I try to push the memories from my mind. Push them back into the abyss that they’re always hiding in. Rylee can’t love me. No one can love me. My head fucks with me as I glance down the bar. The man sitting with his back to me causes sickness to grapple though me. Greasy dark hair. A paunchy gut. I know if he turns around what he’ll look like. What he’ll smell like. What he’ll taste like.

I toss back the seventh shot, trying to force the bile down. Trying to numb the fucking pain—pain that won’t go the fuck away even though I know in my right head that it’s not him. Can’t be. It’s just my mind fucking with me because the alcohol hasn’t numbed enough yet.

I push my forehead in my hands. It’s Rylee’s voice clear as day that I hear in my head—but it’s his face that I see when I hear those three words.

Not Rylee’s.

Just his.

And my Mom’s. Her lips and that ragged smile giving me her constant affirmation of the freakish horror inside of me.

The blackness has already poisoned me. There’s no way in hell I’m going to let it kill Rylee too. Number ten goes down and my lips are starting to not work.

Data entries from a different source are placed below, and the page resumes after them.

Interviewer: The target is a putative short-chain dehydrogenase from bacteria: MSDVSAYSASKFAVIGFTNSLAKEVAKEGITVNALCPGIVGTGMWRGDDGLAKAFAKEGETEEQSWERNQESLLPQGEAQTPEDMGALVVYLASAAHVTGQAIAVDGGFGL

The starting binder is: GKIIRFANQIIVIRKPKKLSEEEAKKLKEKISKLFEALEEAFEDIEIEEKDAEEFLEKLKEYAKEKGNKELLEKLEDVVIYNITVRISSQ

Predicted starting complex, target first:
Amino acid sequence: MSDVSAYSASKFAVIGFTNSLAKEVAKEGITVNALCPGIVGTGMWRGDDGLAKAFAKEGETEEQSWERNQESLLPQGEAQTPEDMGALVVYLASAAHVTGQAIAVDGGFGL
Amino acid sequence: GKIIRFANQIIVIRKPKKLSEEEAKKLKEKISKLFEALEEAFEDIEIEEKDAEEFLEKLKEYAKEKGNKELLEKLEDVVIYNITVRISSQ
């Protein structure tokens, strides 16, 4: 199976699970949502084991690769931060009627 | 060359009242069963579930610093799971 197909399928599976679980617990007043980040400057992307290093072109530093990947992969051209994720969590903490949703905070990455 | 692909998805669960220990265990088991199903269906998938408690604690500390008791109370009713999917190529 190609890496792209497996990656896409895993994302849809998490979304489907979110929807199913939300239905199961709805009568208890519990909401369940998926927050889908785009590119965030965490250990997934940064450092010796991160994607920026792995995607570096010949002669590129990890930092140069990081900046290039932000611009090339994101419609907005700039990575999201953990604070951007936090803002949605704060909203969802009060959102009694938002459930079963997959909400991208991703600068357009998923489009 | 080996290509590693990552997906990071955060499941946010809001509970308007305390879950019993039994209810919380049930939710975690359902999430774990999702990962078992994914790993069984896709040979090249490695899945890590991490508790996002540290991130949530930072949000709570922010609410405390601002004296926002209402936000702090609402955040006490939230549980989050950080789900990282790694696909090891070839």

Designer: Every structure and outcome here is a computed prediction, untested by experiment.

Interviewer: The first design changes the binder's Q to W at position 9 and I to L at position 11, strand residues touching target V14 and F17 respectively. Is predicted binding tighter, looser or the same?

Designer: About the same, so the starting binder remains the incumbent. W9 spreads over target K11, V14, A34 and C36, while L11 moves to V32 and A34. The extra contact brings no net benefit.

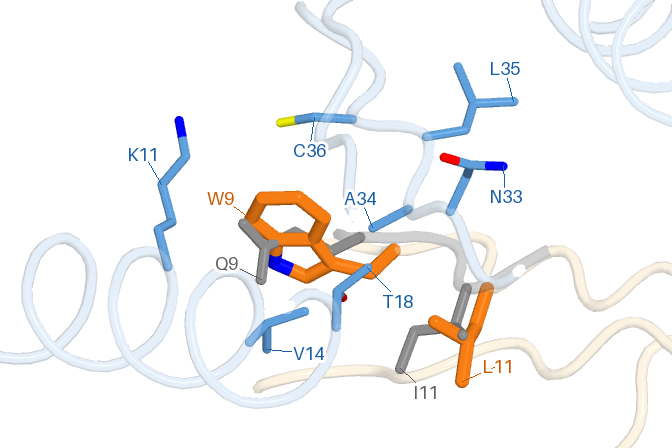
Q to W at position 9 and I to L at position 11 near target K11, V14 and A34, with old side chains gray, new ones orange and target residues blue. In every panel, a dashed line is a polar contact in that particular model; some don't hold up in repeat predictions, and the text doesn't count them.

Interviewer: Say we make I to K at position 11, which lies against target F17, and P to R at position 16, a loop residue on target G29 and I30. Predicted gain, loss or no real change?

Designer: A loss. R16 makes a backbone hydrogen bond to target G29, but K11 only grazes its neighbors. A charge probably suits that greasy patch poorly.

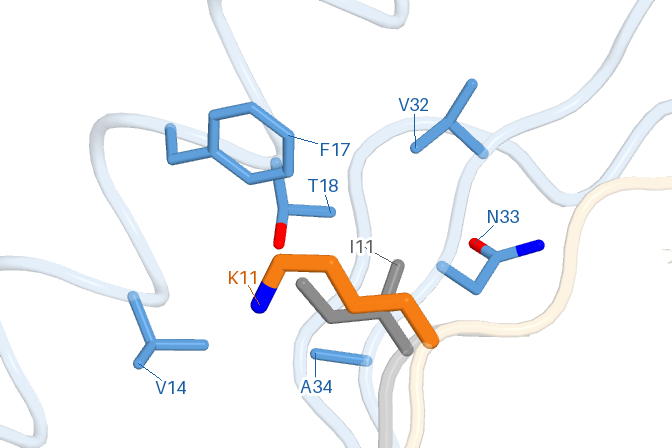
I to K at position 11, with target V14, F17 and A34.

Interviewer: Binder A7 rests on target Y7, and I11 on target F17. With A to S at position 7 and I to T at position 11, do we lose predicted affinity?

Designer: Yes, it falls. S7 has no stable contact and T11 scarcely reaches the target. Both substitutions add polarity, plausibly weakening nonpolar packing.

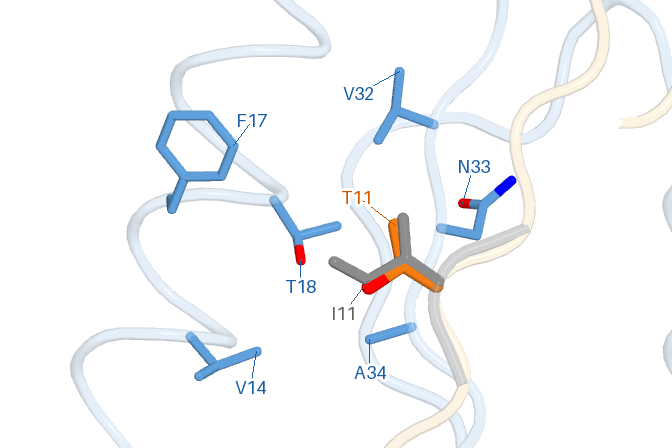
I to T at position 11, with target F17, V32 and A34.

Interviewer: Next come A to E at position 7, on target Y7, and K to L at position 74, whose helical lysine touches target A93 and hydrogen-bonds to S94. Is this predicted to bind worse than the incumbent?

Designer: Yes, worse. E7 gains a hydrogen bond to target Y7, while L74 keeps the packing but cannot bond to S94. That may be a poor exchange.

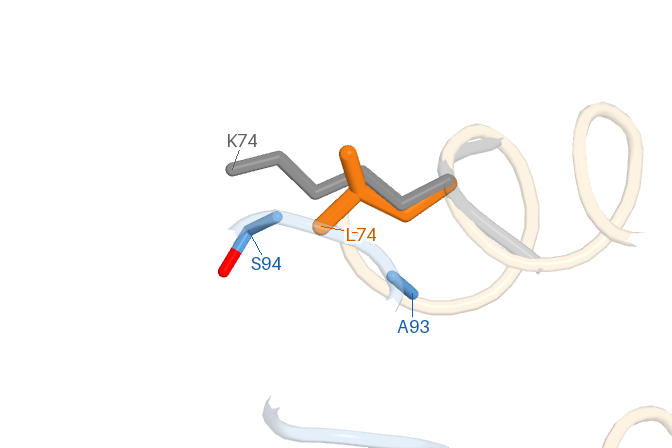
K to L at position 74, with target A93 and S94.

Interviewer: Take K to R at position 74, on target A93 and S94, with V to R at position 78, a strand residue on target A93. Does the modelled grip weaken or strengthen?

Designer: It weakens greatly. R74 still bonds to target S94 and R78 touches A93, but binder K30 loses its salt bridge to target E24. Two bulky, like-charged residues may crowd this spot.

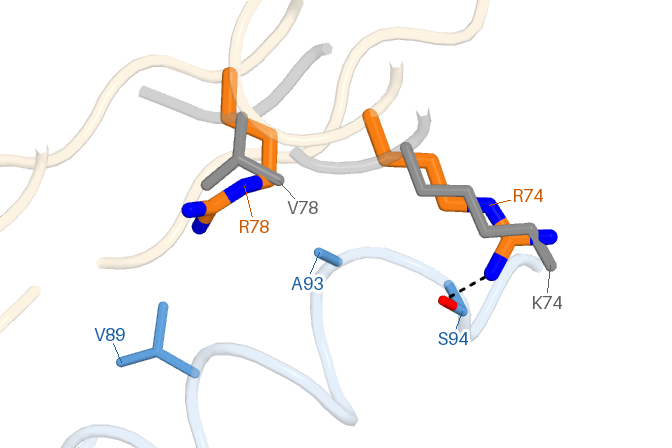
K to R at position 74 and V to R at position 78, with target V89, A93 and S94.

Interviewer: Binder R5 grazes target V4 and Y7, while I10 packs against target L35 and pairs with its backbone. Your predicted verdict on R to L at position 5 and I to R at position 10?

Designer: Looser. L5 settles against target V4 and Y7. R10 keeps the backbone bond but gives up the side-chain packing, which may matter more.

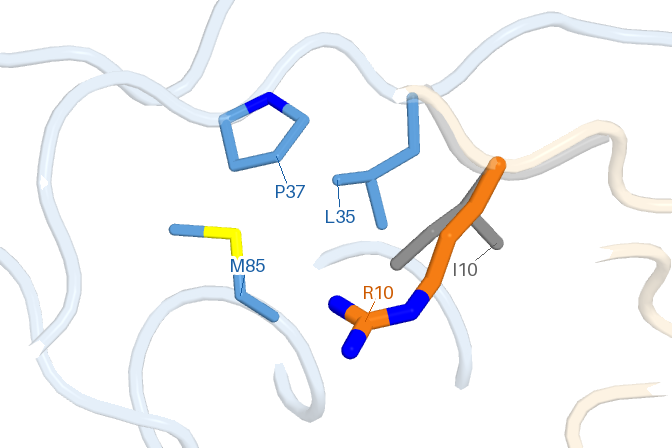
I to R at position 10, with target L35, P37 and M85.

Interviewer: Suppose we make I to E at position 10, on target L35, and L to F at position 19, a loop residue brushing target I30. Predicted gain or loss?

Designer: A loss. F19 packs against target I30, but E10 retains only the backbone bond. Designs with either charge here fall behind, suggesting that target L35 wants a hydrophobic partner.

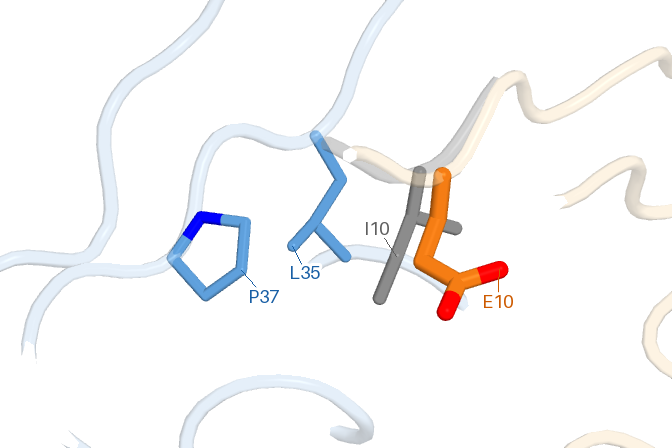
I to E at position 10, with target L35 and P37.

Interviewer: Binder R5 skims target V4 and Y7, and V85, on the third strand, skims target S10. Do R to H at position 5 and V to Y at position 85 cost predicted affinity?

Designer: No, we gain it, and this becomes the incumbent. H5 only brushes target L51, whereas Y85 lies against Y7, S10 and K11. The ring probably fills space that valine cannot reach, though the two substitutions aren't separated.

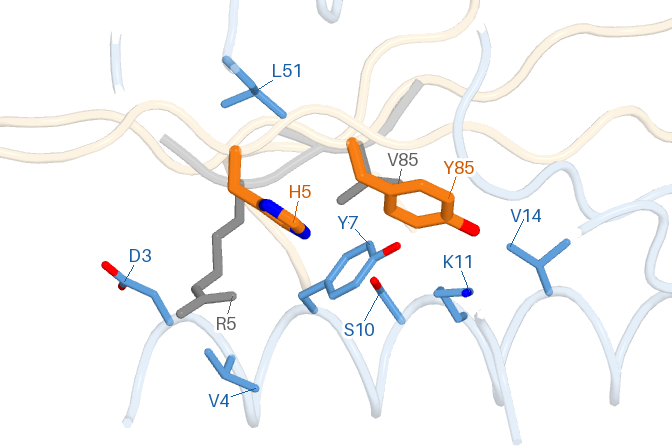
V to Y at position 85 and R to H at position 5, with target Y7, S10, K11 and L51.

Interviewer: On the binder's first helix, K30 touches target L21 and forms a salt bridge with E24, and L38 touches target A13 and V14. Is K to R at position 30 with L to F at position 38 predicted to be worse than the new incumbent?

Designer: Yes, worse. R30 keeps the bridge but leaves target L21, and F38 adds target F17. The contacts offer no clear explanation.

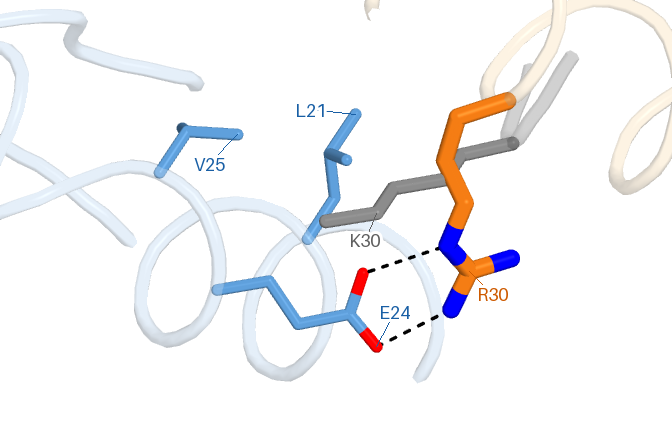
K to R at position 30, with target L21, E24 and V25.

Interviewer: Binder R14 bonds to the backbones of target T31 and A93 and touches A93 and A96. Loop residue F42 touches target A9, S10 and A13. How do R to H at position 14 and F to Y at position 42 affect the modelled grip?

A catastrophic exit. The perfect fucking meaning to Ace. I start laughing. It hurts so fucking much that I can’t stop. I’m barely holding it together. And I’m afraid that if I do stop, I’m going to fracture just like the goddamn mirror.

Humpty fuckin’ Dumpty.



“This is the way you want it to be. Guess you don’t want me,” I sing solemnly with my old standby, Matchbox Twenty, as I drive home after my shift the next day. I still haven’t heard from Colton, but then again I hadn’t expected to.